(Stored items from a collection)

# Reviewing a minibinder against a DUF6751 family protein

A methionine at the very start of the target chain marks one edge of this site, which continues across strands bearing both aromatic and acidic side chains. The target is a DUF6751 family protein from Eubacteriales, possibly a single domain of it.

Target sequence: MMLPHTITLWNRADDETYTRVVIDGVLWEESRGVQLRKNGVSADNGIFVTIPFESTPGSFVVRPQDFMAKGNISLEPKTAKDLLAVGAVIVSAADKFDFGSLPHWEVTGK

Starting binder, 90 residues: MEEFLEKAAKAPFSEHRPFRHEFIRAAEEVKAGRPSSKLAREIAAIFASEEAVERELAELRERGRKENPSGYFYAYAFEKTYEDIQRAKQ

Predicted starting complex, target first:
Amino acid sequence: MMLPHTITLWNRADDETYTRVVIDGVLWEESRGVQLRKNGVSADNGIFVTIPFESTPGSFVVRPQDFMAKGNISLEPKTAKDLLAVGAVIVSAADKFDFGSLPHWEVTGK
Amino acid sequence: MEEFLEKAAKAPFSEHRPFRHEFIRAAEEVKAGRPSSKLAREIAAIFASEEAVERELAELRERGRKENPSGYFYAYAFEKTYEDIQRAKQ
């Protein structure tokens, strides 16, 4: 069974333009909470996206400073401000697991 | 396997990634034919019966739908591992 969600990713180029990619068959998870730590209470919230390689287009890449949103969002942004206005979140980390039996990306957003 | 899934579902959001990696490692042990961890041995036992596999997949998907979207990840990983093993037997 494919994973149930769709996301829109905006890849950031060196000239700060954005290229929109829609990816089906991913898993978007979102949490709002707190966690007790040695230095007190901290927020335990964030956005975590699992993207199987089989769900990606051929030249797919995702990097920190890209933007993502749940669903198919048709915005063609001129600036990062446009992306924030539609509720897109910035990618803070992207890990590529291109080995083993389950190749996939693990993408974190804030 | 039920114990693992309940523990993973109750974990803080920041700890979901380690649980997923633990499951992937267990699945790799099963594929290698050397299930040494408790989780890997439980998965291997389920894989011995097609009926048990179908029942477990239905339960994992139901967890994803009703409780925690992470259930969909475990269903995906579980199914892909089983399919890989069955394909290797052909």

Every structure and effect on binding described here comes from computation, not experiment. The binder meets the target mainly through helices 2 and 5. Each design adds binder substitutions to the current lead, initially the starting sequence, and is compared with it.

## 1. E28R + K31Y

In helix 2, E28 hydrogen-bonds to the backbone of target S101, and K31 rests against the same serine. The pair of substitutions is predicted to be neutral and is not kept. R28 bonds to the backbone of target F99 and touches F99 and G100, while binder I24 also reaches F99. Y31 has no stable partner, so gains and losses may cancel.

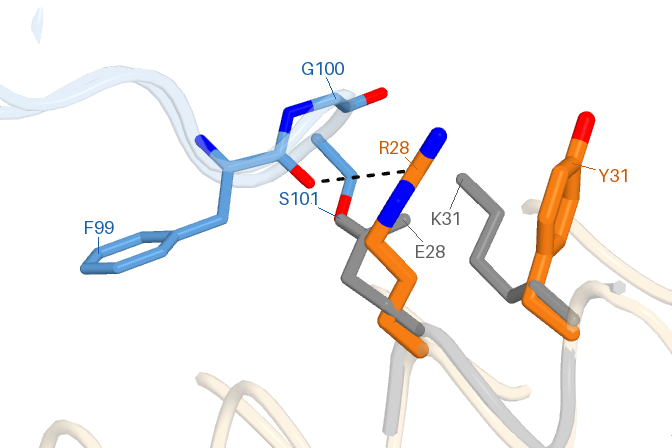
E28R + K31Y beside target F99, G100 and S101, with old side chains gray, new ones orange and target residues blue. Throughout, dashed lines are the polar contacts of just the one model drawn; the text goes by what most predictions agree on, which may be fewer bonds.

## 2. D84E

◆ Task brief:
Your answer should be one number, the count of lines in the records that contain the string "against".

◆ Output:
2